Like on Shaw Island, where residents are not happy to find out they’re part of the plan.
And, perhaps even less so to realize their input on options about service-reductions, requested by the Postal Service, proved to be a meaningless exercise.
Less than 24 hours after a pair of postal service employees attended a community meeting July 31 on Shaw, presumably to discuss results of the service-reduction survey, a notice appeared on a post office wall informing islanders that daily office hours would be reduced from eight to four.
“All they really had to say or could tell us was ‘We don’t know,’ and that really ticked people off,” Shaw Islanders, Inc. President Diana Wisen said of the two Postal emissaries sent to the meeting. “We knew they weren’t ‘decision-makers’ and sensed that a decision had already been made. People were angry, and I do mean angry.”
The Shaw Island post office is not alone. Postal Service spokesman Ernie Swanson said daily hours at the Deer Harbor and Waldron offices have already been reduced to six and that the operating hours of Orcas Island’s Olga office is due to be reduced to four.
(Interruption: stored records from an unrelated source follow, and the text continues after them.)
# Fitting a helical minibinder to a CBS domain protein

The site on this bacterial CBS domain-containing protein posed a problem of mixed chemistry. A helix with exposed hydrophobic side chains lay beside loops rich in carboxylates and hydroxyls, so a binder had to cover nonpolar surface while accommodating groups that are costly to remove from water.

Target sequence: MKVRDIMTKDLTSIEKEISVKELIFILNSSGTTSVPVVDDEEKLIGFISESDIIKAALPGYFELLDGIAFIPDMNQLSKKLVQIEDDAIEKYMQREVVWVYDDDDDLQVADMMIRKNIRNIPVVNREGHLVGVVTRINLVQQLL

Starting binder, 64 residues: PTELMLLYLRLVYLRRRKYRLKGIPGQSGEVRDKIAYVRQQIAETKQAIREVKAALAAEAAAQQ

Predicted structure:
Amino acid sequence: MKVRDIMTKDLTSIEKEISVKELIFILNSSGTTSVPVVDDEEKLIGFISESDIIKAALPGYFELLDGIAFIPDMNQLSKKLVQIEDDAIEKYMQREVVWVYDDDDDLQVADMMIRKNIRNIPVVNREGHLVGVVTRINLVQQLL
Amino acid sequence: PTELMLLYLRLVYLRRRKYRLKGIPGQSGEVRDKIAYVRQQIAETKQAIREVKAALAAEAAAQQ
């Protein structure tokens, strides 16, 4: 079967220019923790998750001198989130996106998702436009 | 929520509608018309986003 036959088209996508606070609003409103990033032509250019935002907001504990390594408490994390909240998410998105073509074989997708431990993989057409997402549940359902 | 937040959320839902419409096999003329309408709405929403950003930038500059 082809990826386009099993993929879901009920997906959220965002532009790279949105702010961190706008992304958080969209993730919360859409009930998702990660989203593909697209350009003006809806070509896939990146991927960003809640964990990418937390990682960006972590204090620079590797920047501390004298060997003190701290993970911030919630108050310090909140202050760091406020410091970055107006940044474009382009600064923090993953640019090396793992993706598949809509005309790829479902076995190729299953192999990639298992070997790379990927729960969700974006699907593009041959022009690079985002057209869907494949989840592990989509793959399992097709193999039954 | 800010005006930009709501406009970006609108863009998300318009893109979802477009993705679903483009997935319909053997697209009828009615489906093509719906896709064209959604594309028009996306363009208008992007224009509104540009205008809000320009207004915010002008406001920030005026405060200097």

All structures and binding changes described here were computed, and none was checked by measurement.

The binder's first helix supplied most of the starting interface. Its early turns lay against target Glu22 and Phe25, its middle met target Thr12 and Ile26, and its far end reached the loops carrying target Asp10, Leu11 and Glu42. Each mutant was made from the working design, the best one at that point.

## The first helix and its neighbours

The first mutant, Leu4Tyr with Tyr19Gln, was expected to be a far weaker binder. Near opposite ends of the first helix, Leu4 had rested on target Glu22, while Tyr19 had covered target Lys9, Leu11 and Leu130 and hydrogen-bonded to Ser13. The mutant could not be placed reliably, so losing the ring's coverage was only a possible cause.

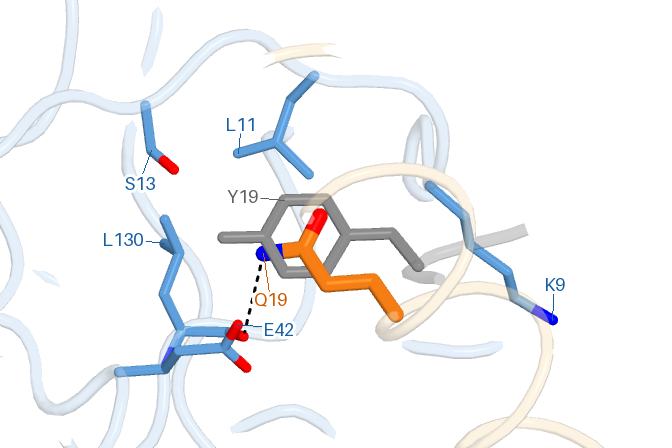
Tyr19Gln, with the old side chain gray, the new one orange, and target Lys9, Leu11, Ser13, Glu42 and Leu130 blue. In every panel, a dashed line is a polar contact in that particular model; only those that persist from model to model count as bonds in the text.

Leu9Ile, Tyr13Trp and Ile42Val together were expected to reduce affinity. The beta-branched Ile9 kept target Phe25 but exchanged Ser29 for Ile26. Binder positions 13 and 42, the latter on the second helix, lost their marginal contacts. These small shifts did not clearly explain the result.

In Washington state, Swanson said roughly 200 offices are on the postal service’s “POST plan” list and about 80 percent of those already have taken a cut in hours.
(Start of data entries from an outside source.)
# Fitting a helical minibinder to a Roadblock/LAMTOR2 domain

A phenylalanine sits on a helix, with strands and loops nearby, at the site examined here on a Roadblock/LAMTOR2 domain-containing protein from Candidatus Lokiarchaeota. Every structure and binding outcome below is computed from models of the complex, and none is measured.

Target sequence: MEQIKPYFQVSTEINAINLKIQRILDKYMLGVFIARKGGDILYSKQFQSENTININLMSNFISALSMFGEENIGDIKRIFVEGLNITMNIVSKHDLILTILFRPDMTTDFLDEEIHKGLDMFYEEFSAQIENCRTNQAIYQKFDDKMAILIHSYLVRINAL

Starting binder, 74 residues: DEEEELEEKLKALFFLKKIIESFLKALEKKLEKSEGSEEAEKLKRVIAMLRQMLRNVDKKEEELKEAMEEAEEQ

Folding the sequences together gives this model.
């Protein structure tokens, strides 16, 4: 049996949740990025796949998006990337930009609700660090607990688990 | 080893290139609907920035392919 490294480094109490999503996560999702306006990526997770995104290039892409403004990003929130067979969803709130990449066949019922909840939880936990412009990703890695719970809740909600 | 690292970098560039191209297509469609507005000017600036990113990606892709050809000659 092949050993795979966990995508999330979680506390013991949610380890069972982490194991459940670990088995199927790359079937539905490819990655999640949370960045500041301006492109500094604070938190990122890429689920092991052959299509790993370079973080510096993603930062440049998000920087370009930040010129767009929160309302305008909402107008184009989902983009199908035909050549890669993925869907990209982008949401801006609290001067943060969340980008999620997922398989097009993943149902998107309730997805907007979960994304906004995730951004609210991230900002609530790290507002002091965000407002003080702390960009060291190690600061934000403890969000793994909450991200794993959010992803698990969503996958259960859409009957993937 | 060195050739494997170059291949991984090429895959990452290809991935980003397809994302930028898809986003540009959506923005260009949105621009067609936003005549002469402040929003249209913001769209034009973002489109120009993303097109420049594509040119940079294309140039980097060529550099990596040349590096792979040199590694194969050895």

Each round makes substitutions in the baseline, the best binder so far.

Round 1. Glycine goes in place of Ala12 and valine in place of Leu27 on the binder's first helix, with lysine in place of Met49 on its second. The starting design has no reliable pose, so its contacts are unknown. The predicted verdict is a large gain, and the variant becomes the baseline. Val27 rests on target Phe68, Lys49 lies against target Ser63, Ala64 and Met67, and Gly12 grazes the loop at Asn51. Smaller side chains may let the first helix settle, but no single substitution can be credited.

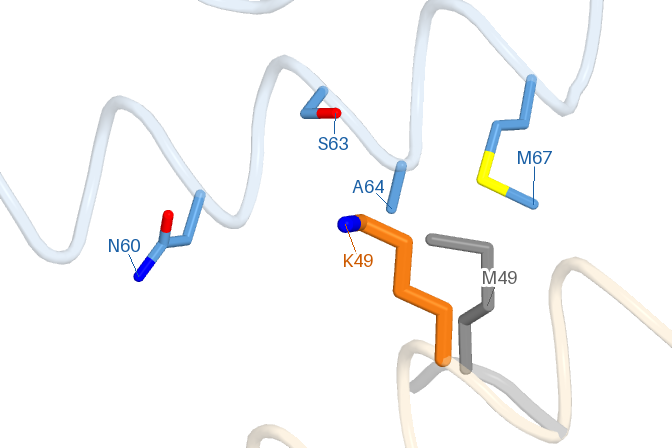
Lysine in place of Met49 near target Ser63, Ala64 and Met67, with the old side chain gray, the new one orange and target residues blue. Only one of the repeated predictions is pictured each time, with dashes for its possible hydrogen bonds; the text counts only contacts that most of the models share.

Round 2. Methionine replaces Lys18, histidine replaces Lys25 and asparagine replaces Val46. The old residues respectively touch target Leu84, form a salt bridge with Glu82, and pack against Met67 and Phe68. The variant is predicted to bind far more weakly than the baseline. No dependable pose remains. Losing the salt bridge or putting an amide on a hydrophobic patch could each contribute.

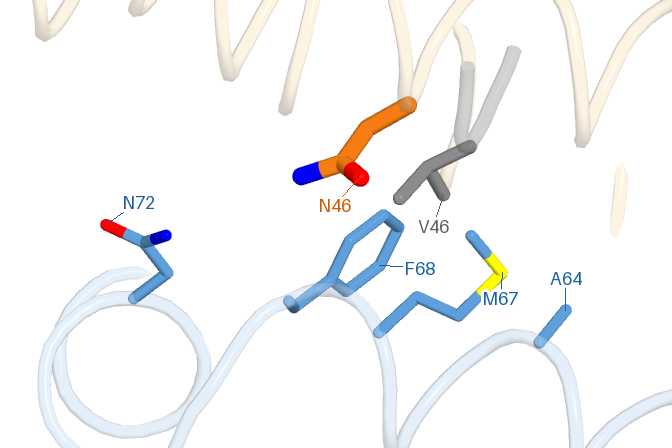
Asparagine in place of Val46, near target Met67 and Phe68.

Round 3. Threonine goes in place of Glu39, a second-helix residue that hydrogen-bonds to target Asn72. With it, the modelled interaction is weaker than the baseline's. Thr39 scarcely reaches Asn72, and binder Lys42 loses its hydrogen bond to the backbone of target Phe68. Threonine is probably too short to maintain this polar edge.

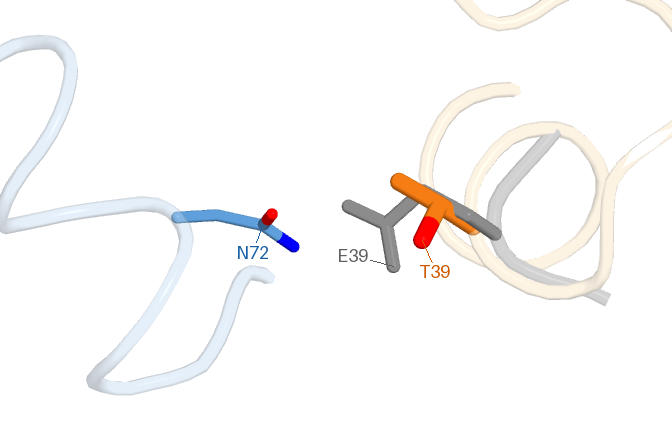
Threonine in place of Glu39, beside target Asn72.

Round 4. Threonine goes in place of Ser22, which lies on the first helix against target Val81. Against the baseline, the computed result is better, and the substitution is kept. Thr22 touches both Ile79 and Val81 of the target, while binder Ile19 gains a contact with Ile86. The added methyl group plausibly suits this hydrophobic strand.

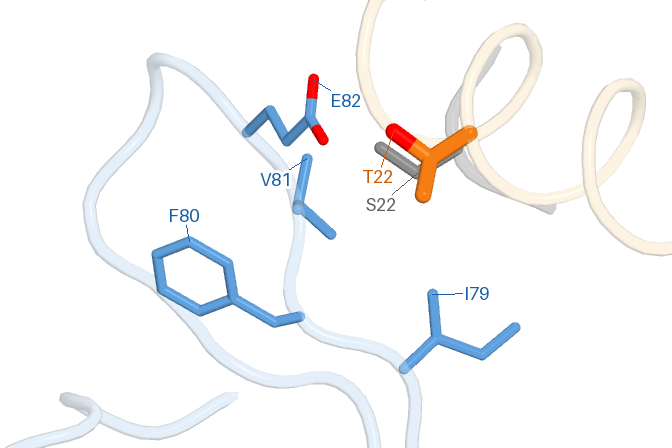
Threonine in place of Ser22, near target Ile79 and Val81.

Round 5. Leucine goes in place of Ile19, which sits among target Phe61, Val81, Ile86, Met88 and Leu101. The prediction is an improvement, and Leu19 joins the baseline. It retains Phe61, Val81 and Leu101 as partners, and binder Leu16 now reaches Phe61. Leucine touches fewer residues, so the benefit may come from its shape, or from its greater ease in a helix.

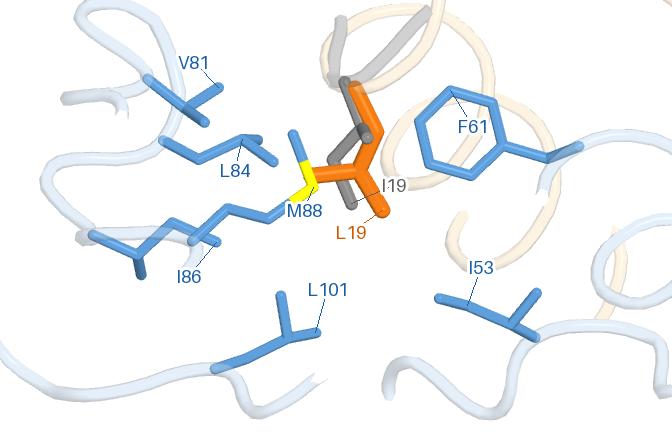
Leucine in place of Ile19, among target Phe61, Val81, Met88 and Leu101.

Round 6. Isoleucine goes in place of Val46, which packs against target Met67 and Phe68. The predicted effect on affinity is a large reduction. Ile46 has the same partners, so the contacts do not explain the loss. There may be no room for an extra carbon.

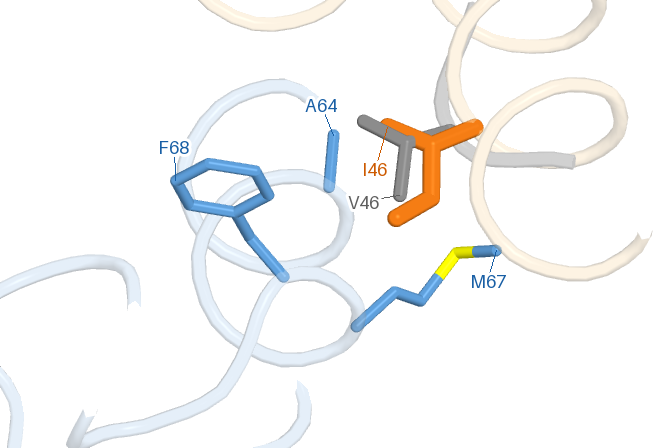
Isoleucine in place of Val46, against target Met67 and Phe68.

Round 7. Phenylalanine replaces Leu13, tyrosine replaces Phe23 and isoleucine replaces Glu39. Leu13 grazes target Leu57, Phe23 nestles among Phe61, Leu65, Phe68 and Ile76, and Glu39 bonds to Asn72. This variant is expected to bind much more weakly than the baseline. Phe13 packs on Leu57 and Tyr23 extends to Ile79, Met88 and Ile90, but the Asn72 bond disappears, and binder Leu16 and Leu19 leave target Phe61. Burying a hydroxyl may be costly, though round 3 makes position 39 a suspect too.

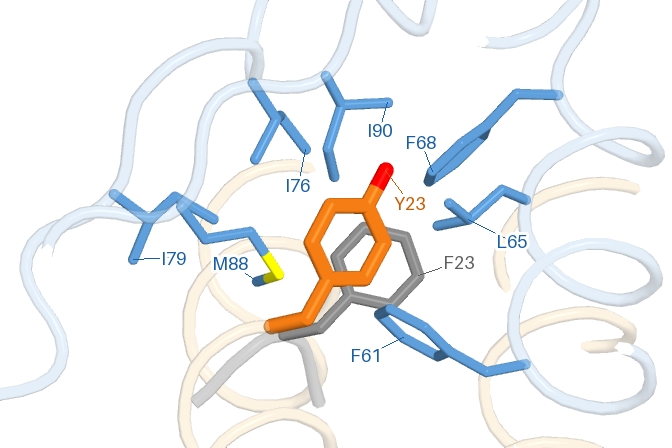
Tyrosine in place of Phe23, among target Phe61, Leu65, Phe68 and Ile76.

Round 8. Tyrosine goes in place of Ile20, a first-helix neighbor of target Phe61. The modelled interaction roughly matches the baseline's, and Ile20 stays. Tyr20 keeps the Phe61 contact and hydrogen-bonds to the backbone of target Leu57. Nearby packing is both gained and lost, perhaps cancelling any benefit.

“Generally it is the smaller, rural post offices that are part of the plan,” he said. “Most people would prefer no change, but usually, given the options, reduced hours is what’s preferred.”
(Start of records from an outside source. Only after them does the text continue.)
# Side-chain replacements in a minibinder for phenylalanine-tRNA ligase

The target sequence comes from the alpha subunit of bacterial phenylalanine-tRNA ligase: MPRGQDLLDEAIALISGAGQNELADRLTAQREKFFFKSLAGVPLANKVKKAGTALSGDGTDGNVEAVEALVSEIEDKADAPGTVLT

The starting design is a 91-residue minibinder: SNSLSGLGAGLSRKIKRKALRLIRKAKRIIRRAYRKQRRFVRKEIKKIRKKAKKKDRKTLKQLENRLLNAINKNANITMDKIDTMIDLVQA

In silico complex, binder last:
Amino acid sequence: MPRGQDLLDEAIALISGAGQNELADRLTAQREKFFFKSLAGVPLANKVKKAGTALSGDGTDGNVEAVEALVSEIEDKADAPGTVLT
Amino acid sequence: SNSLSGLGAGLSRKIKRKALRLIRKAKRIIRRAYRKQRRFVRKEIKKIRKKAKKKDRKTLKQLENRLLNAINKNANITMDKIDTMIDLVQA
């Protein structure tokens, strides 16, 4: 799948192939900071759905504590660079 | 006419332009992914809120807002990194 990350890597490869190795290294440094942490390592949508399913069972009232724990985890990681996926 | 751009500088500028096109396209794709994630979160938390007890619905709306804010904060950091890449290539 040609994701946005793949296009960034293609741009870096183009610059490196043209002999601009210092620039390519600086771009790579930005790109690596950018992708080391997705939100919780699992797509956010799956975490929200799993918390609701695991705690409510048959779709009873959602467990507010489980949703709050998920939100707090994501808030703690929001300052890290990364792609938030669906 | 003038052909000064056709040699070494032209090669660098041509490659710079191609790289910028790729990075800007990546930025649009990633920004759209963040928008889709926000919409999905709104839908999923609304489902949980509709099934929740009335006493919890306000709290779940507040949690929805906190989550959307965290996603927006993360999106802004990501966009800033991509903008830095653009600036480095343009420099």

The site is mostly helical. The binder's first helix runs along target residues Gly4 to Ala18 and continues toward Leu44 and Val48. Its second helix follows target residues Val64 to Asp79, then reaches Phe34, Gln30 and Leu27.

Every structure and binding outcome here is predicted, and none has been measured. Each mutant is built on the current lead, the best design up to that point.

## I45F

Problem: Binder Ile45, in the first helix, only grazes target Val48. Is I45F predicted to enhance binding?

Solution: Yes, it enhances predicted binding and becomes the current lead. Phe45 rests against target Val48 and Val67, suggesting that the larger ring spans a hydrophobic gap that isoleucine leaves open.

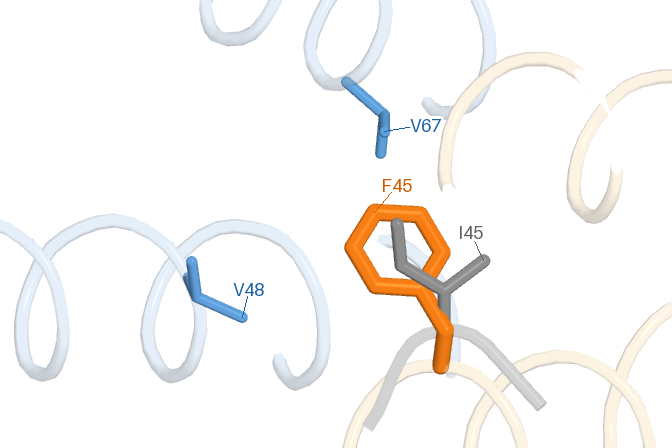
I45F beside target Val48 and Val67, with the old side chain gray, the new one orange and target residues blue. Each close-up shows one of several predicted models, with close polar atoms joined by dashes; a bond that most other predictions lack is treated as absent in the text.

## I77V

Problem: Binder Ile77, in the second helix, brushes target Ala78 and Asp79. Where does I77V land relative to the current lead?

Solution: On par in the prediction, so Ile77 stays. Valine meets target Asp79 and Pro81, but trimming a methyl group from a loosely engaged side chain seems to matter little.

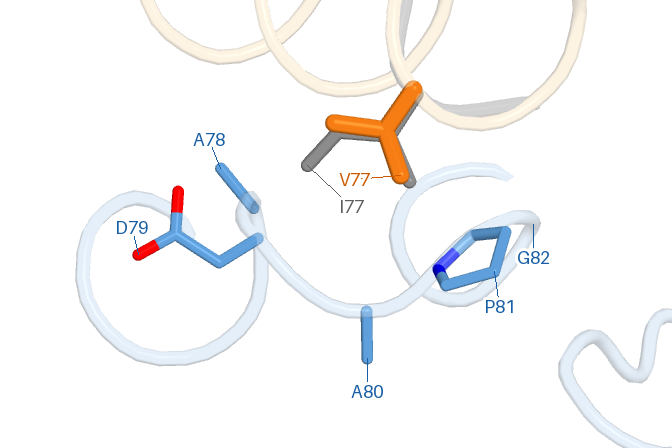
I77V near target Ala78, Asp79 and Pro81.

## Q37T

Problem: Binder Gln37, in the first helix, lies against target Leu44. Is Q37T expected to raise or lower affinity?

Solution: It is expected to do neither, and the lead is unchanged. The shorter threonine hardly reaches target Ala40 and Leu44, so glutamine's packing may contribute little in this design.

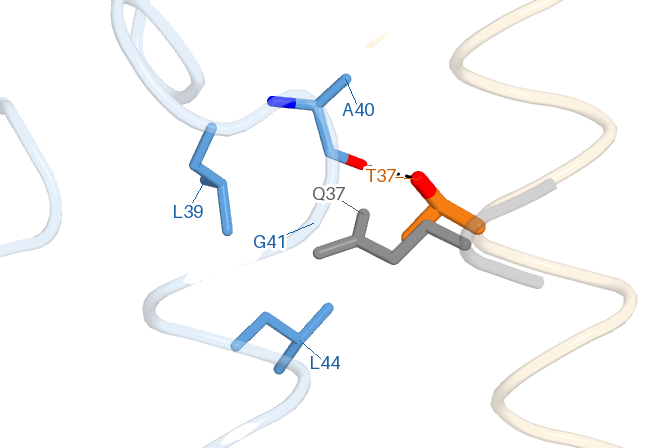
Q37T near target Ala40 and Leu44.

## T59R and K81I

The postal service has lost “huge quantities” of revenue over the last few years, Swanson said, in large part due to the combination of growing reliance on digital communication and steady decline in of first-class mail, the longtime postal service “bread and butter.”
Whether the cut in hours at Shaw’s post office is a “done deal” remains to be seen. Residents have sought and enlisted the help of U.S. Rep. Rick Larsen, D-Bellingham, to advocate on their behalf. Wisen noted that reducing office hours to six a day was not among the four options included on the service-reduction survey circulated on Shaw.
In a Aug. 7 letter to Post Master General Patrick Donaho, Larsen called on the Postal Service to classify the Shaw Island post office as a “Part-Time Post Office,” a designation under which the office would be allowed to operate six hours a day.
“Part-Time Post Offices are the standard for offices in similarly situated remote island communities,” Larsen said in the letter. “In official correspondence with my staff with respect to the post office located on Waldron Island, in October of 2012, your representative explained that under the Post Plan, the USPS operations team has determined that offices ‘that are on islands and have limited transportation services to the mainland…will have their retail hours adjusted to being open six hours per day.’.”
It’s much more than a matter of convenience, Wisen said about the hours of operation of the island post office. Many of residents, the elderly in particular, receive medication through the mail, some of which is refrigerated and timely pickup is paramount. Moreover, she said a reduction to four hours would mean that the postal service would attempt to replace the Shaw postmaster with a contract-employee that would be paid $11 an hour.
“Who would they get to do that?” she said. “People here make $20 an hour making beds or cleaning toilets.”
Moreover, she said that many post offices where hours have been reduced are in areas where people can drive to another post office, like on Orcas. That’s not an option on Shaw.
“We don’t have another post office and we don’t have a way to get to one, other than paying $26 for a ferry ticket.”